About this exercise »
All of the records are to be copied out exactly, with nothing left out.

[Records to process — start]

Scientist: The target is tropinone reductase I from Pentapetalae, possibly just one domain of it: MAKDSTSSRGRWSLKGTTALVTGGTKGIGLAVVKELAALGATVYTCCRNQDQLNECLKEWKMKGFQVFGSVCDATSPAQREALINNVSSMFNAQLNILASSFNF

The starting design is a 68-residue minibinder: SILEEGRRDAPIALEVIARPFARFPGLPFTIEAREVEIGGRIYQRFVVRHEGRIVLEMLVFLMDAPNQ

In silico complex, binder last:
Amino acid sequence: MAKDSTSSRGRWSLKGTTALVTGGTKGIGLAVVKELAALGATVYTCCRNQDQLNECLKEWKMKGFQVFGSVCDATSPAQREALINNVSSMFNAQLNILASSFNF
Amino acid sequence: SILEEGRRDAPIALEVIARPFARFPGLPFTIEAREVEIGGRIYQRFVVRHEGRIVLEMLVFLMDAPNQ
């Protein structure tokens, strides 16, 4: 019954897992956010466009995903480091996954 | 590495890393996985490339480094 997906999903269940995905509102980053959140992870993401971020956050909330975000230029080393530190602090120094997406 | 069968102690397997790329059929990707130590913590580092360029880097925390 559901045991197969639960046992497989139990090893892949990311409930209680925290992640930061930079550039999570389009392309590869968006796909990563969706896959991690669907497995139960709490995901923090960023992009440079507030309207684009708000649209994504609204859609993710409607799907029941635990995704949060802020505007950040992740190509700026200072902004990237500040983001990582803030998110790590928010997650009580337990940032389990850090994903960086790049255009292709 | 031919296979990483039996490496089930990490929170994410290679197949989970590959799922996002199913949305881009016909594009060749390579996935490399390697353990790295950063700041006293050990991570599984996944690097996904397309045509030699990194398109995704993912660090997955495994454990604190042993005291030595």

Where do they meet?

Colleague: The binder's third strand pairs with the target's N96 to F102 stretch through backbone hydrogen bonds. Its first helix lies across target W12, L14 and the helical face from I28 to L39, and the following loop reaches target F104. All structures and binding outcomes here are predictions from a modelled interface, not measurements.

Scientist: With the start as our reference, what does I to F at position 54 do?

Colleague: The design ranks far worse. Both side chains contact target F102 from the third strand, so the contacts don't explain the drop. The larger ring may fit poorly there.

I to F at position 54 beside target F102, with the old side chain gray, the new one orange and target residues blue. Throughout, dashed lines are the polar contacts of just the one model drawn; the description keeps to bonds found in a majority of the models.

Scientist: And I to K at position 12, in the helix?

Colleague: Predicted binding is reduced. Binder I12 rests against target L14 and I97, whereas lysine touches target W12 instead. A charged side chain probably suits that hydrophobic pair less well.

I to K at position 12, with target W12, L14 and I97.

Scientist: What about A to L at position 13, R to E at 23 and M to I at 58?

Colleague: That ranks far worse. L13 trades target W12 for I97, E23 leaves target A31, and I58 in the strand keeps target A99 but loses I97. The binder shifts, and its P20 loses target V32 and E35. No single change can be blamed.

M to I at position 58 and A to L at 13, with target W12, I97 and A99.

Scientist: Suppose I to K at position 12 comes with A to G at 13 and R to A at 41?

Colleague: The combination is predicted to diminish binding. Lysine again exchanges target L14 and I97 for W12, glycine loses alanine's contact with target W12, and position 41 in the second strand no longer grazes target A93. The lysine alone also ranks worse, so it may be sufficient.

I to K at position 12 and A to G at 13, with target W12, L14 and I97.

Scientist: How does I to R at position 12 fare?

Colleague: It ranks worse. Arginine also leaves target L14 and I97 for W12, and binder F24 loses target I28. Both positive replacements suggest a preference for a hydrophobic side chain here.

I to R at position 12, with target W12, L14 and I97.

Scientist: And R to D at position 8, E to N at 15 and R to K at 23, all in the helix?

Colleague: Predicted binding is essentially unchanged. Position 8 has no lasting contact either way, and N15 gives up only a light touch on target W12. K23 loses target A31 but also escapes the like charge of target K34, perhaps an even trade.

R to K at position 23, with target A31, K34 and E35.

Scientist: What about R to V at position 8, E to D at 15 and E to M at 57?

[Records to process — finish]

Solution for this task »
Scientist: The target is tropinone reductase I from Pentapetalae, possibly just one domain of it: MAKDSTSSRGRWSLKGTTALVTGGTKGIGLAVVKELAALGATVYTCCRNQDQLNECLKEWKMKGFQVFGSVCDATSPAQREALINNVSSMFNAQLNILASSFNF

The starting design is a 68-residue minibinder: SILEEGRRDAPIALEVIARPFARFPGLPFTIEAREVEIGGRIYQRFVVRHEGRIVLEMLVFLMDAPNQ

In silico complex, binder last:
Amino acid sequence: MAKDSTSSRGRWSLKGTTALVTGGTKGIGLAVVKELAALGATVYTCCRNQDQLNECLKEWKMKGFQVFGSVCDATSPAQREALINNVSSMFNAQLNILASSFNF
Amino acid sequence: SILEEGRRDAPIALEVIARPFARFPGLPFTIEAREVEIGGRIYQRFVVRHEGRIVLEMLVFLMDAPNQ
């Protein structure tokens, strides 16, 4: 019954897992956010466009995903480091996954 | 590495890393996985490339480094 997906999903269940995905509102980053959140992870993401971020956050909330975000230029080393530190602090120094997406 | 069968102690397997790329059929990707130590913590580092360029880097925390 559901045991197969639960046992497989139990090893892949990311409930209680925290992640930061930079550039999570389009392309590869968006796909990563969706896959991690669907497995139960709490995901923090960023992009440079507030309207684009708000649209994504609204859609993710409607799907029941635990995704949060802020505007950040992740190509700026200072902004990237500040983001990582803030998110790590928010997650009580337990940032389990850090994903960086790049255009292709 | 031919296979990483039996490496089930990490929170994410290679197949989970590959799922996002199913949305881009016909594009060749390579996935490399390697353990790295950063700041006293050990991570599984996944690097996904397309045509030699990194398109995704993912660090997955495994454990604190042993005291030595």

Where do they meet?

Colleague: The binder's third strand pairs with the target's N96 to F102 stretch through backbone hydrogen bonds. Its first helix lies across target W12, L14 and the helical face from I28 to L39, and the following loop reaches target F104. All structures and binding outcomes here are predictions from a modelled interface, not measurements.

Scientist: With the start as our reference, what does I to F at position 54 do?

Colleague: The design ranks far worse. Both side chains contact target F102 from the third strand, so the contacts don't explain the drop. The larger ring may fit poorly there.

I to F at position 54 beside target F102, with the old side chain gray, the new one orange and target residues blue. Throughout, dashed lines are the polar contacts of just the one model drawn; the description keeps to bonds found in a majority of the models.

Scientist: And I to K at position 12, in the helix?

Colleague: Predicted binding is reduced. Binder I12 rests against target L14 and I97, whereas lysine touches target W12 instead. A charged side chain probably suits that hydrophobic pair less well.

I to K at position 12, with target W12, L14 and I97.

Scientist: What about A to L at position 13, R to E at 23 and M to I at 58?

Colleague: That ranks far worse. L13 trades target W12 for I97, E23 leaves target A31, and I58 in the strand keeps target A99 but loses I97. The binder shifts, and its P20 loses target V32 and E35. No single change can be blamed.

M to I at position 58 and A to L at 13, with target W12, I97 and A99.

Scientist: Suppose I to K at position 12 comes with A to G at 13 and R to A at 41?

Colleague: The combination is predicted to diminish binding. Lysine again exchanges target L14 and I97 for W12, glycine loses alanine's contact with target W12, and position 41 in the second strand no longer grazes target A93. The lysine alone also ranks worse, so it may be sufficient.

I to K at position 12 and A to G at 13, with target W12, L14 and I97.

Scientist: How does I to R at position 12 fare?

Colleague: It ranks worse. Arginine also leaves target L14 and I97 for W12, and binder F24 loses target I28. Both positive replacements suggest a preference for a hydrophobic side chain here.

I to R at position 12, with target W12, L14 and I97.

Scientist: And R to D at position 8, E to N at 15 and R to K at 23, all in the helix?

Colleague: Predicted binding is essentially unchanged. Position 8 has no lasting contact either way, and N15 gives up only a light touch on target W12. K23 loses target A31 but also escapes the like charge of target K34, perhaps an even trade.

R to K at position 23, with target A31, K34 and E35.

Scientist: What about R to V at position 8, E to D at 15 and E to M at 57?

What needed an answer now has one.